In the data below, begin at the line with "Prediction: Yes, a stronger" and stop after the line with "Were the binder"; output those lines exactly and no pictures.

Segment Start: Records provided

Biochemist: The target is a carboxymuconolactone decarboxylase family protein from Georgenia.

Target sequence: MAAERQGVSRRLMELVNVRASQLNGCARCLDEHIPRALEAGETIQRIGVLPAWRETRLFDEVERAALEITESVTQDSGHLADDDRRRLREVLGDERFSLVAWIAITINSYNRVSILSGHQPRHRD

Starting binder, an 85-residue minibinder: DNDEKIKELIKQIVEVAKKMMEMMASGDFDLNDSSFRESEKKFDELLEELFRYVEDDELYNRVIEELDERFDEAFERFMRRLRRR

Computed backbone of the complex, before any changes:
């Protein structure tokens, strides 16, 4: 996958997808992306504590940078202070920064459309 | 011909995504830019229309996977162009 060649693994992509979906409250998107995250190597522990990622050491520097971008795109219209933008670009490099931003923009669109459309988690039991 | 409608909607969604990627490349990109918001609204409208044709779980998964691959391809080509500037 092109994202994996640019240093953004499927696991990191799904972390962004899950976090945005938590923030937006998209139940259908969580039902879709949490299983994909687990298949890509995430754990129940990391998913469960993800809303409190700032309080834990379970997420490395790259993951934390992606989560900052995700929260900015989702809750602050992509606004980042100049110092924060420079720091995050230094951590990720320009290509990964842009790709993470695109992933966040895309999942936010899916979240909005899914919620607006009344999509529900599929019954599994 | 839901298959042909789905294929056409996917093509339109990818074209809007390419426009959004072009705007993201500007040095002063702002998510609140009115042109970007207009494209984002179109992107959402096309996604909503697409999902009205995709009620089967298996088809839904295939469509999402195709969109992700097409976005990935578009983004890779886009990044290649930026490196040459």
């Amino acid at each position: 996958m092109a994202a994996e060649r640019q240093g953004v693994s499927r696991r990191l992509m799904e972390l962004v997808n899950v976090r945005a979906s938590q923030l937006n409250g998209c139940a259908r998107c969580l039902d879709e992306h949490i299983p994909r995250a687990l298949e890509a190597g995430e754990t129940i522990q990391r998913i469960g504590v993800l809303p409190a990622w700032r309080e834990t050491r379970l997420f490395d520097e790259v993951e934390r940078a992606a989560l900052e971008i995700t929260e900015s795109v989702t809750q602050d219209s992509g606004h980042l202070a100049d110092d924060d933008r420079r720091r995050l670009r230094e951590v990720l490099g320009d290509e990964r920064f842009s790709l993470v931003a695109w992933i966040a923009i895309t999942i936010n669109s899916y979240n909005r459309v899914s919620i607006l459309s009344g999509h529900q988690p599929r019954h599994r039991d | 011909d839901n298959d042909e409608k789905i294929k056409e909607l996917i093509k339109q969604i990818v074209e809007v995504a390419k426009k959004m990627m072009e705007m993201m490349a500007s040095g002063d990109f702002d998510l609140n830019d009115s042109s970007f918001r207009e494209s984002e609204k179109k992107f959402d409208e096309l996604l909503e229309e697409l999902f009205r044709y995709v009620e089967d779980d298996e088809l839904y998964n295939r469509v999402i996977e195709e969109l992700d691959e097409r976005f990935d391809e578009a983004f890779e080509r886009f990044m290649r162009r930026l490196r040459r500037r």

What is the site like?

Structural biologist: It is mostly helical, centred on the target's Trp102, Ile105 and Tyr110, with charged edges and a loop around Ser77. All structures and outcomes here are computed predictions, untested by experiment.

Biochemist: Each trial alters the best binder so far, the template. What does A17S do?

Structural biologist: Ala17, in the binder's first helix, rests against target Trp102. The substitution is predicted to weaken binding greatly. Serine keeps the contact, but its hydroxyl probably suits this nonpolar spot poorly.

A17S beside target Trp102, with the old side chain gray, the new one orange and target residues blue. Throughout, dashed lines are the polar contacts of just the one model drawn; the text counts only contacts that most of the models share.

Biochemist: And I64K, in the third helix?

Segment End: Records provided
Segment Start: Records provided

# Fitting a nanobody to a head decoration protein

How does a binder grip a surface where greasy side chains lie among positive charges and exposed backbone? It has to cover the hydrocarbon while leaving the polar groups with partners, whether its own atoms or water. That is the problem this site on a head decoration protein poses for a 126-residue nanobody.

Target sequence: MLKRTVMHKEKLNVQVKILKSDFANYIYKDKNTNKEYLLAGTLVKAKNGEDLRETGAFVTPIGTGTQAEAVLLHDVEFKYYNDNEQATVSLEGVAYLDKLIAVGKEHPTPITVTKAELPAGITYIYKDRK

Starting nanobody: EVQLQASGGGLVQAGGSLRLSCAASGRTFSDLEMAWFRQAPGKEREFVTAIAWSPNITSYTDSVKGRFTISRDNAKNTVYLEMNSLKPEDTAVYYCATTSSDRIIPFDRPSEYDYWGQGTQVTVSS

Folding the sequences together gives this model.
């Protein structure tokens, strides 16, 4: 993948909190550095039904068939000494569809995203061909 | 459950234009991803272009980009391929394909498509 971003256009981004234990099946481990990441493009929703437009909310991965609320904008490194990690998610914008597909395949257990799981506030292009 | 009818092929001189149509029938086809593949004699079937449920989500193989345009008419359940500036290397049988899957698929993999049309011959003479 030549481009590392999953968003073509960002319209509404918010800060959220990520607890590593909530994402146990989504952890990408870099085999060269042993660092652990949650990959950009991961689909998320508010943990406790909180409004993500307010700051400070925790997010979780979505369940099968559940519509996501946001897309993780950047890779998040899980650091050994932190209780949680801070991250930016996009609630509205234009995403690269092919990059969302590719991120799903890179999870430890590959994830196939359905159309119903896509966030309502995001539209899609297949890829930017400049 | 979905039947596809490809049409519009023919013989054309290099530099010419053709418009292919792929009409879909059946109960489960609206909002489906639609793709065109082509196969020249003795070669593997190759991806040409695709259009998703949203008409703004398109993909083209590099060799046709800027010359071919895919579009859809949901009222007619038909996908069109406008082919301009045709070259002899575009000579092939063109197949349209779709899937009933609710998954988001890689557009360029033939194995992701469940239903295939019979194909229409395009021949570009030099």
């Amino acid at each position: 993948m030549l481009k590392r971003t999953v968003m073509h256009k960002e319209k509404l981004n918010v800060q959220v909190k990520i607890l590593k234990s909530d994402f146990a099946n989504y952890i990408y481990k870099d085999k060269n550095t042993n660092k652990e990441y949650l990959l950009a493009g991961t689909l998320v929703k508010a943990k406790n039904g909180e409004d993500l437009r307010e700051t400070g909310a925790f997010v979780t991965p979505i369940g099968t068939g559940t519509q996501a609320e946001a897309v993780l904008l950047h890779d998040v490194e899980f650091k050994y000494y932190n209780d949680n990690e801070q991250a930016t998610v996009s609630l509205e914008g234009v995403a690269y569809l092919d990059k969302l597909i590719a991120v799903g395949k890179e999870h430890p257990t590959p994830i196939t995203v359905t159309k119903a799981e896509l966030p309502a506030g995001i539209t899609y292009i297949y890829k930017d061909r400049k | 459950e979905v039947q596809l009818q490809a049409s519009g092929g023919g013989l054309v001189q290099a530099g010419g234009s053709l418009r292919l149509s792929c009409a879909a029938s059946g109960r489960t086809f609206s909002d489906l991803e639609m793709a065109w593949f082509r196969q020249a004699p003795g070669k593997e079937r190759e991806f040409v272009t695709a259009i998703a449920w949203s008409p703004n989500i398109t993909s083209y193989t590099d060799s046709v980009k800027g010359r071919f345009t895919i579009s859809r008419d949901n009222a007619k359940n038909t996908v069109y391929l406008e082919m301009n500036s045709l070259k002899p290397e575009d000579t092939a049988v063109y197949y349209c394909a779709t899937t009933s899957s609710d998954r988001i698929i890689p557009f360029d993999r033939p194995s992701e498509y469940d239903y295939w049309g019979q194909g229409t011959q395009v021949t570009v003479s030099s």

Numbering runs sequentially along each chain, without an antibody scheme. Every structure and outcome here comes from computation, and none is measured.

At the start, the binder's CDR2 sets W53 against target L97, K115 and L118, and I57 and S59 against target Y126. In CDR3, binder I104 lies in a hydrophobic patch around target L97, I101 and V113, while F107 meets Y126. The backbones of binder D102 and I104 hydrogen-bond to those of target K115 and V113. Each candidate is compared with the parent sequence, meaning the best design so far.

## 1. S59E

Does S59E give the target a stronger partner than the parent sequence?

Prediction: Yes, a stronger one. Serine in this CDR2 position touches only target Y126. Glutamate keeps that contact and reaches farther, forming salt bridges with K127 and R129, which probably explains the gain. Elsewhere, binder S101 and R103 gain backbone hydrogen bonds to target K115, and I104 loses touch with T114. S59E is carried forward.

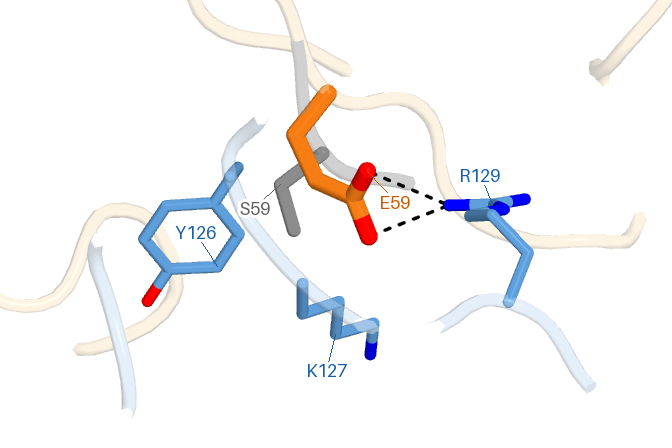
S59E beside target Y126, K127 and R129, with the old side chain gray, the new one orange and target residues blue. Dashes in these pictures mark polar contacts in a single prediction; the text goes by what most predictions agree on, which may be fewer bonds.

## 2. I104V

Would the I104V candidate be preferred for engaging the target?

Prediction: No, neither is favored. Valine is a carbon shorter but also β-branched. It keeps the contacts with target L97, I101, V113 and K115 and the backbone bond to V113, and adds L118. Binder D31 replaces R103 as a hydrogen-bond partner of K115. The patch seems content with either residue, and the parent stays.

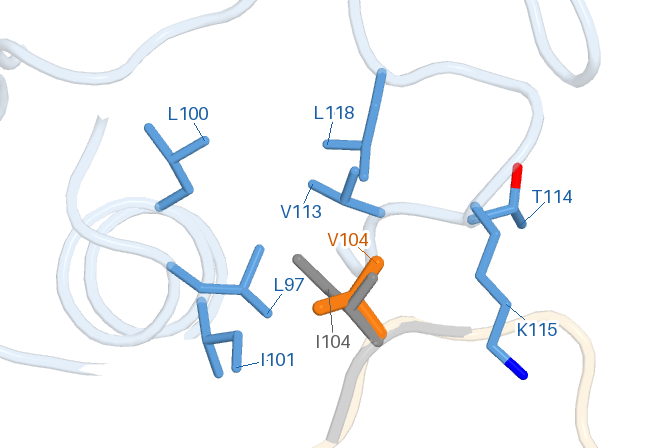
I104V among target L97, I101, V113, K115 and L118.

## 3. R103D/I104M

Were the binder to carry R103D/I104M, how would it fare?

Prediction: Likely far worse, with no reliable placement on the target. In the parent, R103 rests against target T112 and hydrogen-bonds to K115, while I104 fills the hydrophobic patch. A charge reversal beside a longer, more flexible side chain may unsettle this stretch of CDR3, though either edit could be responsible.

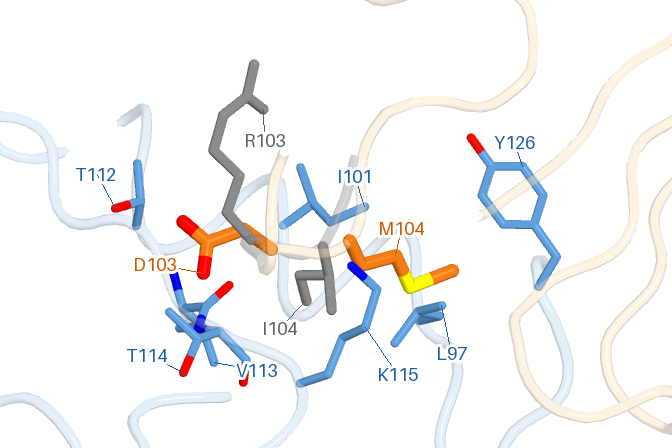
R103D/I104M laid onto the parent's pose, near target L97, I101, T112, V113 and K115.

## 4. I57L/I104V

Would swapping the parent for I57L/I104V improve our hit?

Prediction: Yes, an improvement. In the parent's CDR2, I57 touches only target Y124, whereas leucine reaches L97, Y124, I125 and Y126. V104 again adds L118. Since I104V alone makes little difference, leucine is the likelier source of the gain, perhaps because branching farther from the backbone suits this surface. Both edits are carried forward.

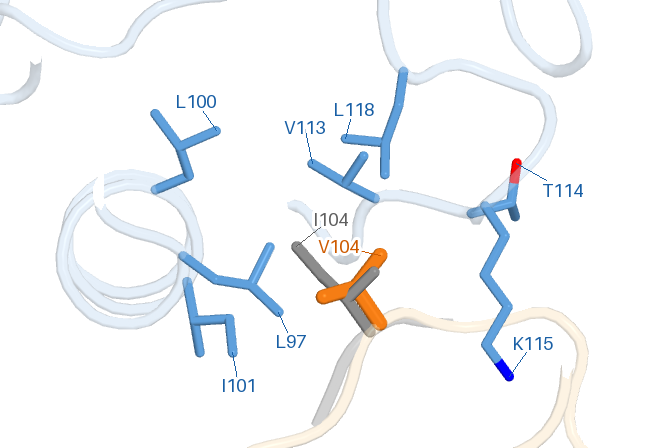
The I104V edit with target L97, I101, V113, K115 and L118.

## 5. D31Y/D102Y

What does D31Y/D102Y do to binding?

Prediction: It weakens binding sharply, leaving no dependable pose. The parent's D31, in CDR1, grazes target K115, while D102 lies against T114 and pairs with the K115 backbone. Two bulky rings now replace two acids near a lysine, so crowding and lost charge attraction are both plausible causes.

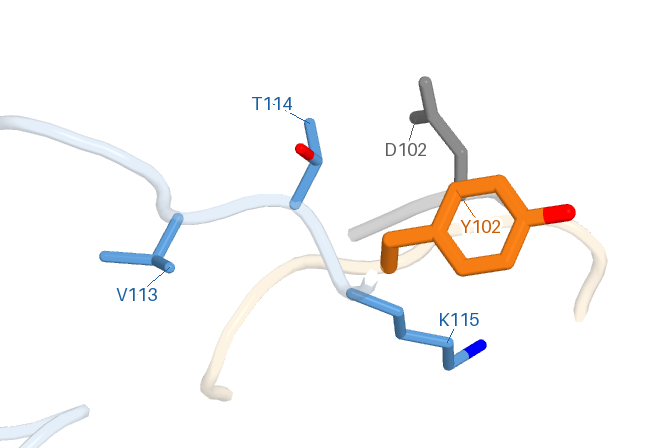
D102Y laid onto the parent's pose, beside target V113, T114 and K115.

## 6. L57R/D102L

Segment End: Records provided
Segment Start: Records provided

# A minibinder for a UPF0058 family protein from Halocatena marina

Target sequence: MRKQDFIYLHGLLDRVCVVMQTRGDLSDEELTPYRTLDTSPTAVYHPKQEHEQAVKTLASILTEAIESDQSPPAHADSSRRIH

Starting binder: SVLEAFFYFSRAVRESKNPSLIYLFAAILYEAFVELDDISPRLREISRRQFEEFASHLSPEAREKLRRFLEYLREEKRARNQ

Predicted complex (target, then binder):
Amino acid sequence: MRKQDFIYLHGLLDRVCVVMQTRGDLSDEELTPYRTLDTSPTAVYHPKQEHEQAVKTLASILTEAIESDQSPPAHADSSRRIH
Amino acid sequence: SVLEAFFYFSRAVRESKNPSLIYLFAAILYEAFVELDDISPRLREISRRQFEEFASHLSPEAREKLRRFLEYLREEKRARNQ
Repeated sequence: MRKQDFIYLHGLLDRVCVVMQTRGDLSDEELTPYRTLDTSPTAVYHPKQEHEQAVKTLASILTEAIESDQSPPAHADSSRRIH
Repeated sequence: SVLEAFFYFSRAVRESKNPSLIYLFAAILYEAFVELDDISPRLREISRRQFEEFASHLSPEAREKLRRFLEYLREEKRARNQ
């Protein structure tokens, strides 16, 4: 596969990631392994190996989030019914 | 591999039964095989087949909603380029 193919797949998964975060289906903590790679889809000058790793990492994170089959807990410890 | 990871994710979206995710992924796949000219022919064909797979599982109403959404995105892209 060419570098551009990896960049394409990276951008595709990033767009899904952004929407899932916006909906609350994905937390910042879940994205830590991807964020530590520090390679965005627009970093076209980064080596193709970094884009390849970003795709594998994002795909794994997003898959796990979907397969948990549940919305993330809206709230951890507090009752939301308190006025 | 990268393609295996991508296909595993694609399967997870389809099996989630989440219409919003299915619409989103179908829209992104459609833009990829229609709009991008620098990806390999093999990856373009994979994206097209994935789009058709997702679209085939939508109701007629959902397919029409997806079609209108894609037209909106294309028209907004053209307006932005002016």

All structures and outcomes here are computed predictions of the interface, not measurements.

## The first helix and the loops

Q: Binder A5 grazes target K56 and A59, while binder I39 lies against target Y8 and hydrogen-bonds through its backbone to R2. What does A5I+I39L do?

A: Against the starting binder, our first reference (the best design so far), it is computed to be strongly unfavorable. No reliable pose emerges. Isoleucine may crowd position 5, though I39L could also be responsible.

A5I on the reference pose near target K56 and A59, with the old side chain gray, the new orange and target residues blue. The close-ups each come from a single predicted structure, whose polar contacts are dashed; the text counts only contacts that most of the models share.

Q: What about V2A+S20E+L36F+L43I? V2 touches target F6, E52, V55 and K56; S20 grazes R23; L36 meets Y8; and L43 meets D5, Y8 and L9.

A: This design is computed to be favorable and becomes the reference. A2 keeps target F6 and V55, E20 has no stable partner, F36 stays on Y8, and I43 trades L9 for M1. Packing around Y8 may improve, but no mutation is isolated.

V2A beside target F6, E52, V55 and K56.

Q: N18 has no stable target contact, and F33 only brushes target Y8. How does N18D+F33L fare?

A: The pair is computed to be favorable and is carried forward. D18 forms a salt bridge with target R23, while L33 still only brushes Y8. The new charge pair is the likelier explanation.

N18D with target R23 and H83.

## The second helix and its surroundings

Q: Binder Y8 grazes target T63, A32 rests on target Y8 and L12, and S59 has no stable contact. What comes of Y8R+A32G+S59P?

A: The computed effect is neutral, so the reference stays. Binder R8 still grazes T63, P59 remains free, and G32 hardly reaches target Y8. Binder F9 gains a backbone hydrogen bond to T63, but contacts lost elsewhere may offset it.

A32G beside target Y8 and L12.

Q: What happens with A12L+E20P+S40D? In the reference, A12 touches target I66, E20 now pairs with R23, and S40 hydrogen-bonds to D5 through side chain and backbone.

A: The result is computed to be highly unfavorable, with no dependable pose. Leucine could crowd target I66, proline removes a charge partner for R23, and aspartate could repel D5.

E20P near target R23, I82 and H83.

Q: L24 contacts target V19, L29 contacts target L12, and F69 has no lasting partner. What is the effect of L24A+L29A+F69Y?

Segment End: Records provided

*Written answer*:
Prediction: Yes, a stronger one. Serine in this CDR2 position touches only target Y126. Glutamate keeps that contact and reaches farther, forming salt bridges with K127 and R129, which probably explains the gain. Elsewhere, binder S101 and R103 gain backbone hydrogen bonds to target K115, and I104 loses touch with T114. S59E is carried forward.

S59E beside target Y126, K127 and R129, with the old side chain gray, the new one orange and target residues blue. Dashes in these pictures mark polar contacts in a single prediction; the text goes by what most predictions agree on, which may be fewer bonds.

## 2. I104V

Would the I104V candidate be preferred for engaging the target?

Prediction: No, neither is favored. Valine is a carbon shorter but also β-branched. It keeps the contacts with target L97, I101, V113 and K115 and the backbone bond to V113, and adds L118. Binder D31 replaces R103 as a hydrogen-bond partner of K115. The patch seems content with either residue, and the parent stays.

I104V among target L97, I101, V113, K115 and L118.

## 3. R103D/I104M

Were the binder to carry R103D/I104M, how would it fare?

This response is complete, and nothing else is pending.